An electron-gas model of a bimetallic interface is constructed by joining two semi-infinite half-planes of unequal positive charge and adding electrons until a charge-neutral system is achieved. The electrostatic (dipole) potential equalizes the Fermi energies of the high- and low-density components of the junction by compensating for the difference in their (bulk) exchange and correlation separation energies. The model is used to calculate self-consistently the charge density and one-electron (junction) potential in the region near the interface. The barrier height $V_b$ associated with the self-consistent potential is not related to the vacuum work functions ${\phi }_L$ and ${\phi }_R$ of the two-component metals by $V_b\ne {\phi }_L-{\phi }_R$. This result is due not to either real or "virtual" surface states, but rather to the redistribution of the electronic charge at the biometallic interface relative to the vacuum interfaces of the separate metals. Localized "surface states" can occur for certain junction potentials on the high-density side of the interface. These states do not occur in the self-consistent potential for the numerical example of $n_L={10}^{22}$ and $n_R={10}^{21}$ ${\mathrm{cm}}^{-3\mathrm{}}$. In addition, $V_b\ne {\phi }_L-{\phi }_R$ for these positive charge densities.

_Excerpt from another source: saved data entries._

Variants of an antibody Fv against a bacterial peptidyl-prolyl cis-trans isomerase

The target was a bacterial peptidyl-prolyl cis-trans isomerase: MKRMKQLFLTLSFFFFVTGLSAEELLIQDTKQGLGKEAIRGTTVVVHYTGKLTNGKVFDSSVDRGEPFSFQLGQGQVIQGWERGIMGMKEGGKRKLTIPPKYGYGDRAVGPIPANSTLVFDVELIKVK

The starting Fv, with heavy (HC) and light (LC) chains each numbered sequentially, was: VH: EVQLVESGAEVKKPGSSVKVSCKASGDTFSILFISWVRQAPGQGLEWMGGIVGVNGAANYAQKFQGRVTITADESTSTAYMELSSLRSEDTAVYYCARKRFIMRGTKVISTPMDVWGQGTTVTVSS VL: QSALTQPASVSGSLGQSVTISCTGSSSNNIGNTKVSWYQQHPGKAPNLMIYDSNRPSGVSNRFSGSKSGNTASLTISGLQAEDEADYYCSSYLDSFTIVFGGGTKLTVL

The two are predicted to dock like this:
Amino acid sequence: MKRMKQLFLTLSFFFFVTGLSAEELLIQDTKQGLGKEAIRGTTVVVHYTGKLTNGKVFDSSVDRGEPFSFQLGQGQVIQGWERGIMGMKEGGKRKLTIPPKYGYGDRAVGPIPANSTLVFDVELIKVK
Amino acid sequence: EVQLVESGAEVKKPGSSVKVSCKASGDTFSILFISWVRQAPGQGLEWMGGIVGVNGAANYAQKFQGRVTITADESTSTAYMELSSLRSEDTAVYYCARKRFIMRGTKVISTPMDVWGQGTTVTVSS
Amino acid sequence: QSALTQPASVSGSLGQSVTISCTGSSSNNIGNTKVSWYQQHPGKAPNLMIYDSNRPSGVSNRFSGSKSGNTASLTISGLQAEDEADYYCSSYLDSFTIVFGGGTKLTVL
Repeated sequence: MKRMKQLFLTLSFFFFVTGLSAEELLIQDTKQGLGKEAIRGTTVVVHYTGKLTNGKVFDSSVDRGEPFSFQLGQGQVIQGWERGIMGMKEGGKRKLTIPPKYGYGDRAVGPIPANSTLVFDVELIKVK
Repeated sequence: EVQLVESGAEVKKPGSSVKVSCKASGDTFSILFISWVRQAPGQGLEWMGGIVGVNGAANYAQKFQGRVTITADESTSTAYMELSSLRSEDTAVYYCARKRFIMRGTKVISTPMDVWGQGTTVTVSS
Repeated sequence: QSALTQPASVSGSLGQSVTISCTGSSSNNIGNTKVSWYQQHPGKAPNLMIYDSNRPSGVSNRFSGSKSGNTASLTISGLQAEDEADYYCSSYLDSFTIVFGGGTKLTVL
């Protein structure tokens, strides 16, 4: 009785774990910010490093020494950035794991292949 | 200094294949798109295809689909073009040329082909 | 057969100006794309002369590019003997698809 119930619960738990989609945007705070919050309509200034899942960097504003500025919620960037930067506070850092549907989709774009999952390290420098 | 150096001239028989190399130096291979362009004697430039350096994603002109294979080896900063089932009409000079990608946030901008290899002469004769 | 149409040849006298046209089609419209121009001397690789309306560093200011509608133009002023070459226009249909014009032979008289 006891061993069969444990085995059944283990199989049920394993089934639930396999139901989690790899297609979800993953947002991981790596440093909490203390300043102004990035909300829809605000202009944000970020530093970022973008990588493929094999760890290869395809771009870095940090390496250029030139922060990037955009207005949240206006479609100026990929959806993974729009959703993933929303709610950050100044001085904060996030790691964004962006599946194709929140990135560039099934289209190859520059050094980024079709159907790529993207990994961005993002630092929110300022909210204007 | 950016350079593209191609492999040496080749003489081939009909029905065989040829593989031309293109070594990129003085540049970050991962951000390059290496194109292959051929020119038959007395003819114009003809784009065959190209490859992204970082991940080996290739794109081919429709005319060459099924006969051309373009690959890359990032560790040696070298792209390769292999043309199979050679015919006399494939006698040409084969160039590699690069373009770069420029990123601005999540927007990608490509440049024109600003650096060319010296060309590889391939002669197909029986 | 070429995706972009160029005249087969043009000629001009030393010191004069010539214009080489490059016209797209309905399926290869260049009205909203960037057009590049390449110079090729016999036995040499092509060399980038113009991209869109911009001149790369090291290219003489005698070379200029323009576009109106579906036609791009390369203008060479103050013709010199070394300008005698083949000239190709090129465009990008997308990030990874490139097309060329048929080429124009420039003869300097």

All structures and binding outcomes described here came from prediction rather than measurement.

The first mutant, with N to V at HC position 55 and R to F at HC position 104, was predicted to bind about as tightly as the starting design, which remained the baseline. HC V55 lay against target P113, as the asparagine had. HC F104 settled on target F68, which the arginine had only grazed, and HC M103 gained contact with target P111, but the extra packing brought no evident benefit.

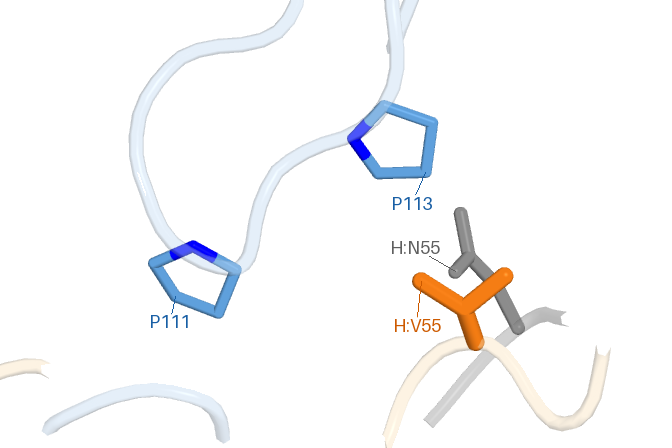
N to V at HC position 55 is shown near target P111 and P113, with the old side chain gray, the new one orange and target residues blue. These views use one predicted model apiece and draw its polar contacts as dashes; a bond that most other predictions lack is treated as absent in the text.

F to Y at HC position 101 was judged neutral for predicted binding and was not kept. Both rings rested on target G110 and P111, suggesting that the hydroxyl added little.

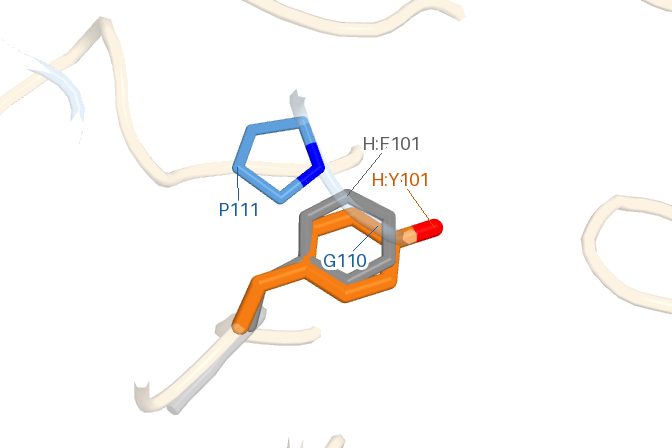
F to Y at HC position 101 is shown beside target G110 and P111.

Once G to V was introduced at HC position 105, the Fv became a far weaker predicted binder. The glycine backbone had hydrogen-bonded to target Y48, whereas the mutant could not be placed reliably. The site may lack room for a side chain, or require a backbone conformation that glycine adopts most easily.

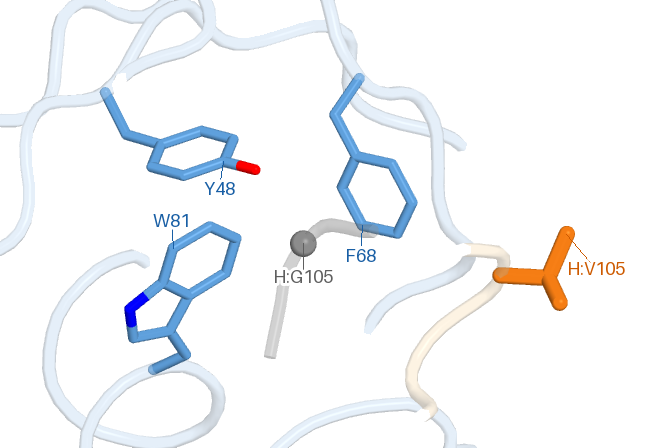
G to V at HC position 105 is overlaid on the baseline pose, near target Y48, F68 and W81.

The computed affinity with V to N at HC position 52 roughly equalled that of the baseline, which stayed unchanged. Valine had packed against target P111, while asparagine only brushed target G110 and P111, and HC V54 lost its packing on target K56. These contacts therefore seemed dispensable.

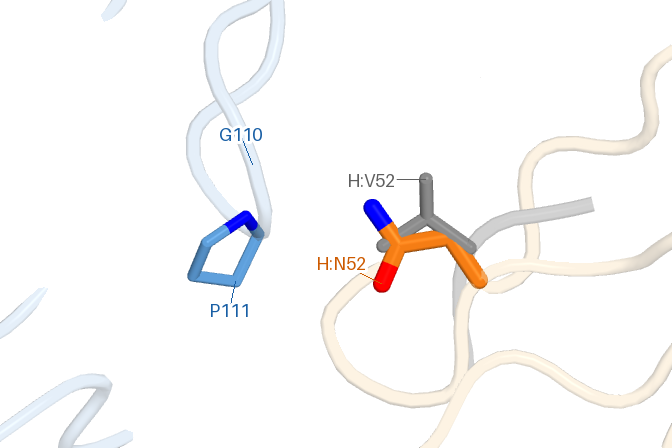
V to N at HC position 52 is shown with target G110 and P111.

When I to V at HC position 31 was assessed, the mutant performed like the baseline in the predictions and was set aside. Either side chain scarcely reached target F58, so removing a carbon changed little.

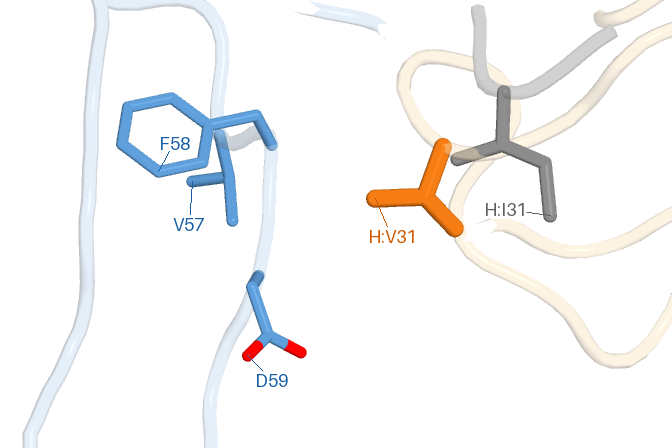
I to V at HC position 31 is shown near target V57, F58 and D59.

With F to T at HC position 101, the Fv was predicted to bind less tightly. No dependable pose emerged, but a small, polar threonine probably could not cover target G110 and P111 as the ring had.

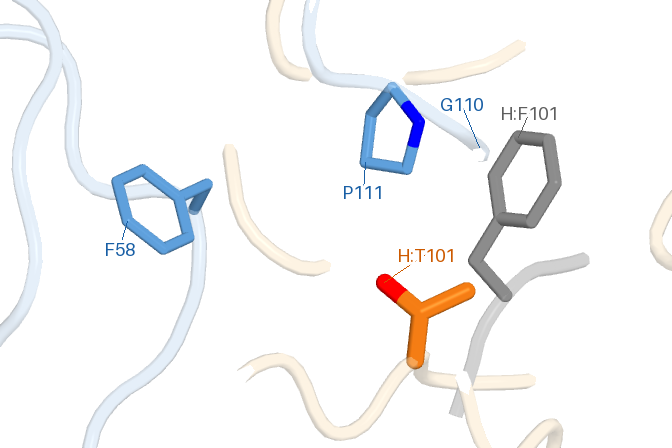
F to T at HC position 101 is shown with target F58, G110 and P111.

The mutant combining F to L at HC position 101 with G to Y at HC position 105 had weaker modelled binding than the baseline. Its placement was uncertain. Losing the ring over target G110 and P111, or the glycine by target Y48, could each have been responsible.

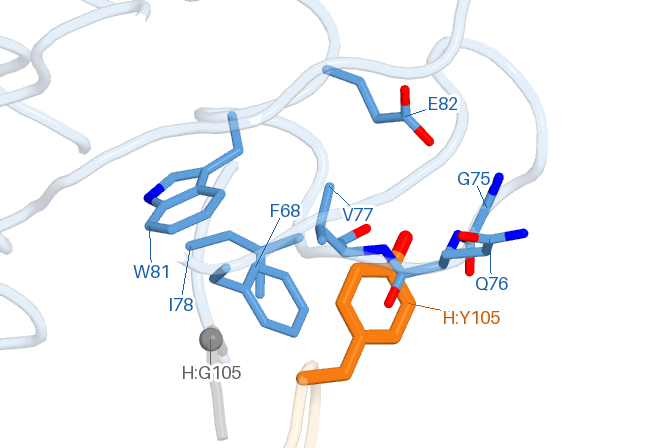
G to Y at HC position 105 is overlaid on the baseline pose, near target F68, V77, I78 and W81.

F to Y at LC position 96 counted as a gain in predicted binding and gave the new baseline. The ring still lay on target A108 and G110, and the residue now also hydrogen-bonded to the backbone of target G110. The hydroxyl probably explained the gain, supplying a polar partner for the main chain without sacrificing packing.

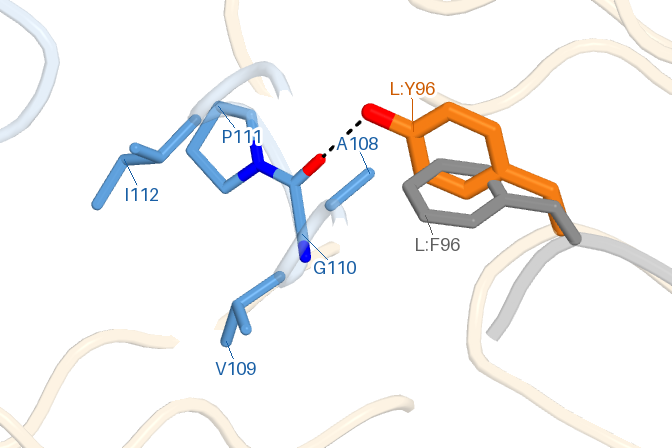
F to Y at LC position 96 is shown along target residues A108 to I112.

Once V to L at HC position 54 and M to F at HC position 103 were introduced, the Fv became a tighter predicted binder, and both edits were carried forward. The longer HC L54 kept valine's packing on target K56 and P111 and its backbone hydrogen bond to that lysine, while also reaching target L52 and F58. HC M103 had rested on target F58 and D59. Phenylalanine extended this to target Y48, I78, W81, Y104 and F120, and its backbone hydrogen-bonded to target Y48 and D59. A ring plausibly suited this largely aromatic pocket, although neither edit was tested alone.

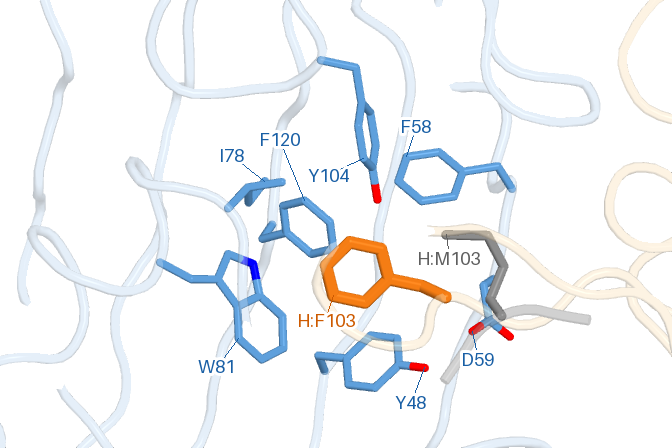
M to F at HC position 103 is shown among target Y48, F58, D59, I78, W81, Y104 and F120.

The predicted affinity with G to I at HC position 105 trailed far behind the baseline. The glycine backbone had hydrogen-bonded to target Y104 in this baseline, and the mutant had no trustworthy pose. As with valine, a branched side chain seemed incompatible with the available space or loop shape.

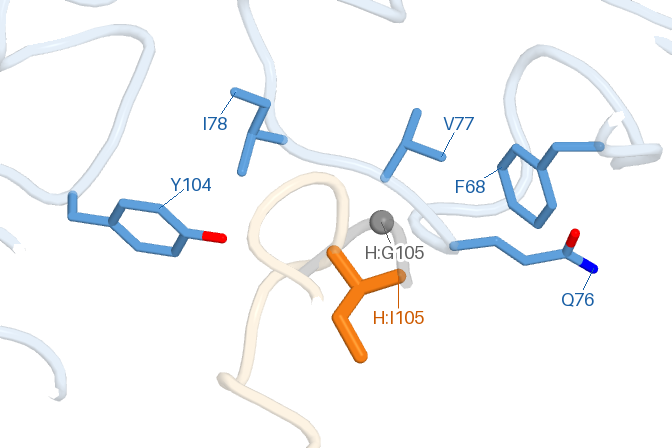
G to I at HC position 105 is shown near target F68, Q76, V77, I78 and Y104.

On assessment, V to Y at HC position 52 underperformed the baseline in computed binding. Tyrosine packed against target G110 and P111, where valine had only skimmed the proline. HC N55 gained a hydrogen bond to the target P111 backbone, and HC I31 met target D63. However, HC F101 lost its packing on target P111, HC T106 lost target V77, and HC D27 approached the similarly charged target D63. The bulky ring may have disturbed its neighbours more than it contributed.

Although the electron density exhibits Friedel oscillations on both sides of the junction, only two of the oscillations on each side are explicitly incorporated into the model charge density used in the self-consistent loops. A semiclassical (Schottky) model of the depletion region on the low-density side of the interface is inadequate because of the presence of large evanescent contributions to the electron density.